Sales were underwhelming at N48.1 billion (12.0 per cent of offer amount) and the instruments were issued at stop rates of 11.6 per cent, 11.8 per cent and 13.0 per cent for the 91-day, 189-day and 364-day instruments, higher than those of previous auction and rates at the treasury bills auction. On Friday, the CBN held another auction with a total offer of N400.0 billion across three instruments; 90-day, 188-day and 363-day instruments.
Again, the longer-dated instrument enjoyed the most demand at bid-to-cover of 1.1x while the short and medium dated instruments were poorly subscribed at 0.03x and 0.05x bid-to-cover ratio respectively. Instruments worth N222.1 billion were sold at stop rates of 11.6 per cent, 11.8 per cent and 13.5 per cent for the 90-day, 188-day and 363-day instruments respectively. Investors remain unrelenting in the demand for higher rates thereby, widening Nigeria’s risk premium.
In the secondary treasury bills market, performance was bullish as average rate fell by 69 basis points (bps) to close at 12.6 per cent Week-on-Week (W-o-W). The medium-term instruments recorded the highest buying interest as rates dipped 154bps to close at 12.9 per cent, rates on the short-term instruments also declined by 55bps to 12.3 per cent while the long-term instruments closed flat at 12.5 per cent.
“We expect the apex bank to keep liquidity in check through regular auctions, albeit at higher rates, given OMO maturities of N204.1 billion expected this week”, said analysts at Afrinvest.

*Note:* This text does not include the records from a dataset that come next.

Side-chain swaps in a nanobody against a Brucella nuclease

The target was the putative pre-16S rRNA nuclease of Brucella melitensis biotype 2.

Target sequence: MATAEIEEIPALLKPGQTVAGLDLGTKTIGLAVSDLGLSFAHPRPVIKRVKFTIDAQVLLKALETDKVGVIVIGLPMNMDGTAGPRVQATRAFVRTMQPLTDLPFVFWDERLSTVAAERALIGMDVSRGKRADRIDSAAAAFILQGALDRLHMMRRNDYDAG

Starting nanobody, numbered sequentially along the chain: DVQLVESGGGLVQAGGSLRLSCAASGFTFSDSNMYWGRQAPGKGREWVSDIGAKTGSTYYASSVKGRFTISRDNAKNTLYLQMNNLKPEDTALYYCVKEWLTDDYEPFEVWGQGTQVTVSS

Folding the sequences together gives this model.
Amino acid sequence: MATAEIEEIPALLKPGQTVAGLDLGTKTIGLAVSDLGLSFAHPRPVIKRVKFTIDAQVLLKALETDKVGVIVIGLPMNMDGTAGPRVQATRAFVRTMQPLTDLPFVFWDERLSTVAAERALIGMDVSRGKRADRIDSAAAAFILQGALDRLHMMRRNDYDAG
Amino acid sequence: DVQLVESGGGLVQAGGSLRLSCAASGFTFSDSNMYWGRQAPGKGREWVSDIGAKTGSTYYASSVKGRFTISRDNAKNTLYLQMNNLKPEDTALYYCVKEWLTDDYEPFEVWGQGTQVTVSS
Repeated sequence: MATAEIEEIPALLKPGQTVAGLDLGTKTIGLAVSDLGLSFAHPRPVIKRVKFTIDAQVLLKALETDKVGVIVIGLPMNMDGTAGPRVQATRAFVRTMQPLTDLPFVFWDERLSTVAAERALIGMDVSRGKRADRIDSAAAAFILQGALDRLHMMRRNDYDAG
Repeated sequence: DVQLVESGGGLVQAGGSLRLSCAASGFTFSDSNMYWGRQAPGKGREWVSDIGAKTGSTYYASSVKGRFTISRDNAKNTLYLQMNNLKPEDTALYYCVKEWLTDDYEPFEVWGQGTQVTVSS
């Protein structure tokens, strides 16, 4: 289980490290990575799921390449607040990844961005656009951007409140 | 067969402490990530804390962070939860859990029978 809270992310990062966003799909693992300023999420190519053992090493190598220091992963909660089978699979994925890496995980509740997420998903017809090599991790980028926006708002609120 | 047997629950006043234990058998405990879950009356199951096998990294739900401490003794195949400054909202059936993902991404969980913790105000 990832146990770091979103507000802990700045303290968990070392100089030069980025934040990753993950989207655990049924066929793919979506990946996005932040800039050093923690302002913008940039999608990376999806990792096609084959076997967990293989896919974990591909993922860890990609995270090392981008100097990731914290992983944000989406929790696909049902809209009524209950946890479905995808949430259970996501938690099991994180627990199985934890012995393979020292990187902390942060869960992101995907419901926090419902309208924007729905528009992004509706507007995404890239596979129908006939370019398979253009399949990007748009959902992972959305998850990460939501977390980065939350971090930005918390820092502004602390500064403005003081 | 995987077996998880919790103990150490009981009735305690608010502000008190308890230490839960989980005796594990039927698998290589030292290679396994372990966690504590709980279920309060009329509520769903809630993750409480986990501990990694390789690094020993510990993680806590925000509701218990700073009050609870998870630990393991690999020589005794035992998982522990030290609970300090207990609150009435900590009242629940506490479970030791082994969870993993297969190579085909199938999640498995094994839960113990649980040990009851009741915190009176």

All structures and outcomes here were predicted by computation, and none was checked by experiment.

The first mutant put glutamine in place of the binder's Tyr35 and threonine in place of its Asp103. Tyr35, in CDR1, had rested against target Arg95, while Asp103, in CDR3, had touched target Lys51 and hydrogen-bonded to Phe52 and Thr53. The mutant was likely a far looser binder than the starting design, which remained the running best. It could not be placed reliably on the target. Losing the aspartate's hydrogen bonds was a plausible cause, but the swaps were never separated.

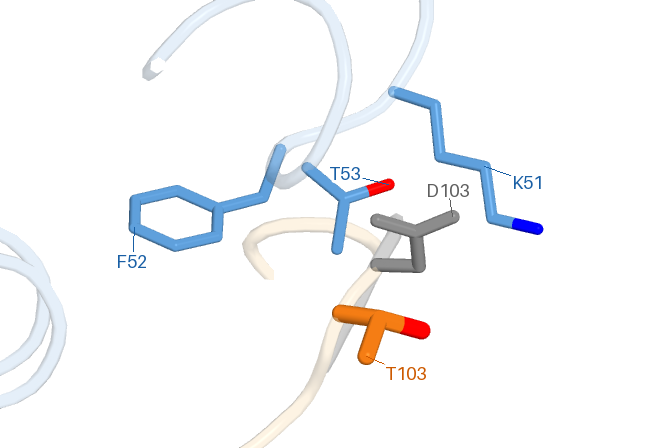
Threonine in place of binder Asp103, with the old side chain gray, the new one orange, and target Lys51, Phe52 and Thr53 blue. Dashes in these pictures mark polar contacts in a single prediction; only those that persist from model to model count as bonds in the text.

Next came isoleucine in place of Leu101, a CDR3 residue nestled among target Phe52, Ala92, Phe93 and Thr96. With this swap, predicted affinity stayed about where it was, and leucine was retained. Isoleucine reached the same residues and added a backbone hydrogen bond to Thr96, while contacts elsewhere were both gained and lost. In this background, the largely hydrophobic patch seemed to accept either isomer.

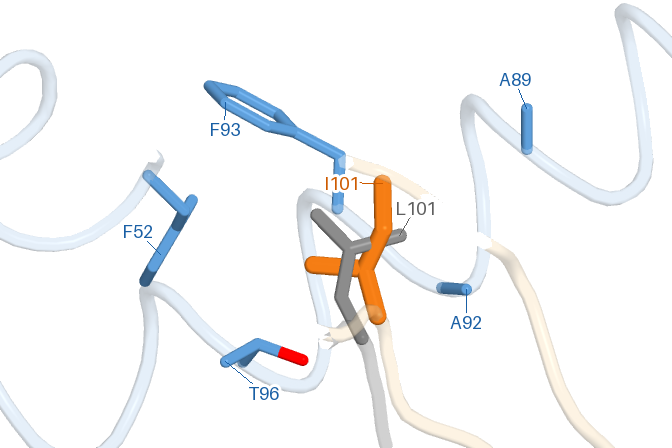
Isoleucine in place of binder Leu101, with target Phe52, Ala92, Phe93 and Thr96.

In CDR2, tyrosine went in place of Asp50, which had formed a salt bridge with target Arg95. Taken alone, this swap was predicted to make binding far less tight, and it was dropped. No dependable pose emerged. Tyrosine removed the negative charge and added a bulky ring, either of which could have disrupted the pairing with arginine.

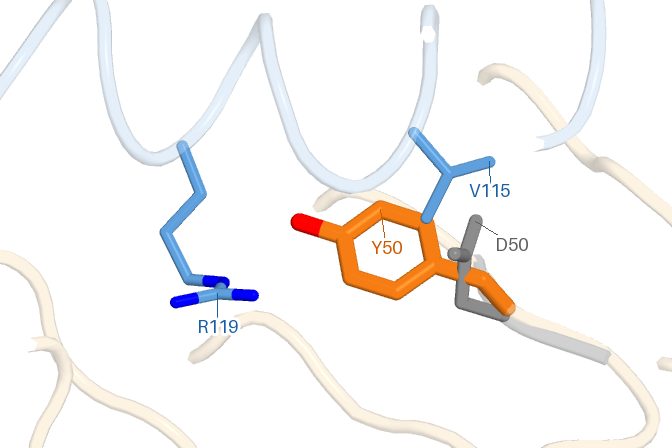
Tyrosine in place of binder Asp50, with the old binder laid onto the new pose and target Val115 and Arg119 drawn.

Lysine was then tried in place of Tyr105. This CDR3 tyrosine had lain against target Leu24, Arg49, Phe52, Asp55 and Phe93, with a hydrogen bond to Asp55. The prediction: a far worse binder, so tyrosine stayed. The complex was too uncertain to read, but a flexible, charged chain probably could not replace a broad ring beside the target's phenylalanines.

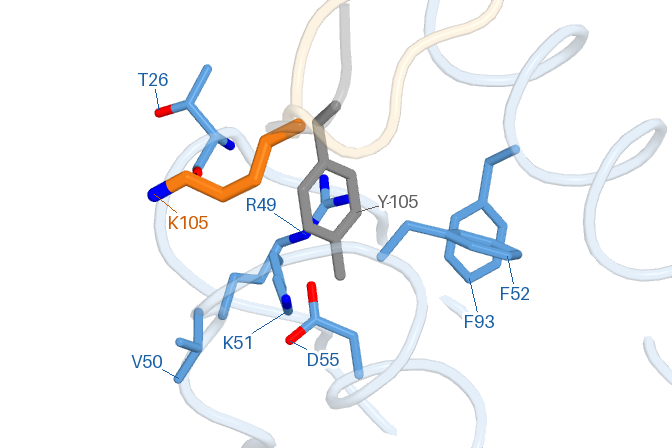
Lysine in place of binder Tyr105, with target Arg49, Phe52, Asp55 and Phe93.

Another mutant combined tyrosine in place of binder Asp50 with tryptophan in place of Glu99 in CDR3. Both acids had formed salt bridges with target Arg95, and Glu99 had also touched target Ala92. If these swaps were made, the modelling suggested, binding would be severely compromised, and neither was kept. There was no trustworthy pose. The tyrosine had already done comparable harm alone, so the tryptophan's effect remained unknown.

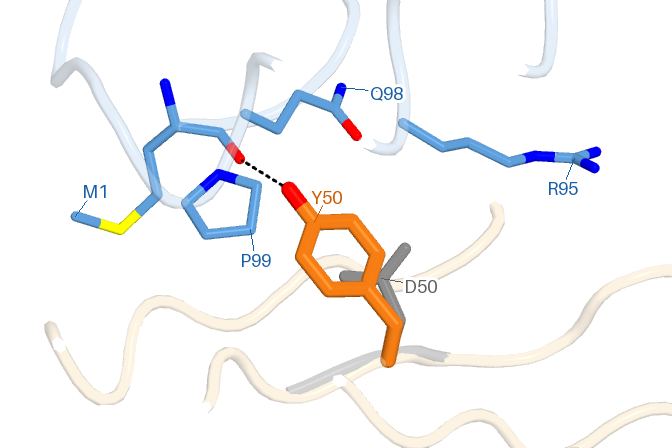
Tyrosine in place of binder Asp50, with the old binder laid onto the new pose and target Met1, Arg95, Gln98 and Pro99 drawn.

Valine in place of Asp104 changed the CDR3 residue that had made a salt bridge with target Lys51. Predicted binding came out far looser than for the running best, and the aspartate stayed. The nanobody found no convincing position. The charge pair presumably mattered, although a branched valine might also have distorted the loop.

Last week, bullish momentum resurfaced in the domestic bonds market as average yield declined 25bps to settle at 14.2 per cent W-o-W. The market recorded bullish performance on four of five trading days of the week; Monday (-17bps), Tuesday (-11bps), Wednesday (-1bps), Thursday (-2bps) and a bearish outing on Friday (+7bps). Across the term structure, the short-term bonds enjoyed the most buying interest and yields declined 141bps while yields on the medium-term and long-term instruments fell 22bps and 8bps respectively.
In the SSA Eurobonds segment, the trend remains the same as all instruments that we track posted gains W-o-W. As observed in past weeks, the Zambian 2022 and 2024 instruments led the pack with yields shedding 206bps and 192bps respectively. The Ghanaian and Nigerian 2049 instruments trailed again with 88bps and 83bps drop in yields respectively.
For the corporate Eurobonds market, we increased our coverage universe to include instruments from other African countries and the bullish momentum remains strong as all instruments gained W-o-W save for the SOUTH AFRICAN SIBANYE GOLD LTD 2023 instrument that recorded a 2bps rise in yield.
The NIGERIAN SEPLAT 2023 instrument enjoyed the most buying interest as yields declined by 72bps while the MAURITIUS NEERG ENERGY LTD 2022 trailed with a 64bps decline in yields. Given weakening global growth, investors are expected to remain attracted to emerging market instruments.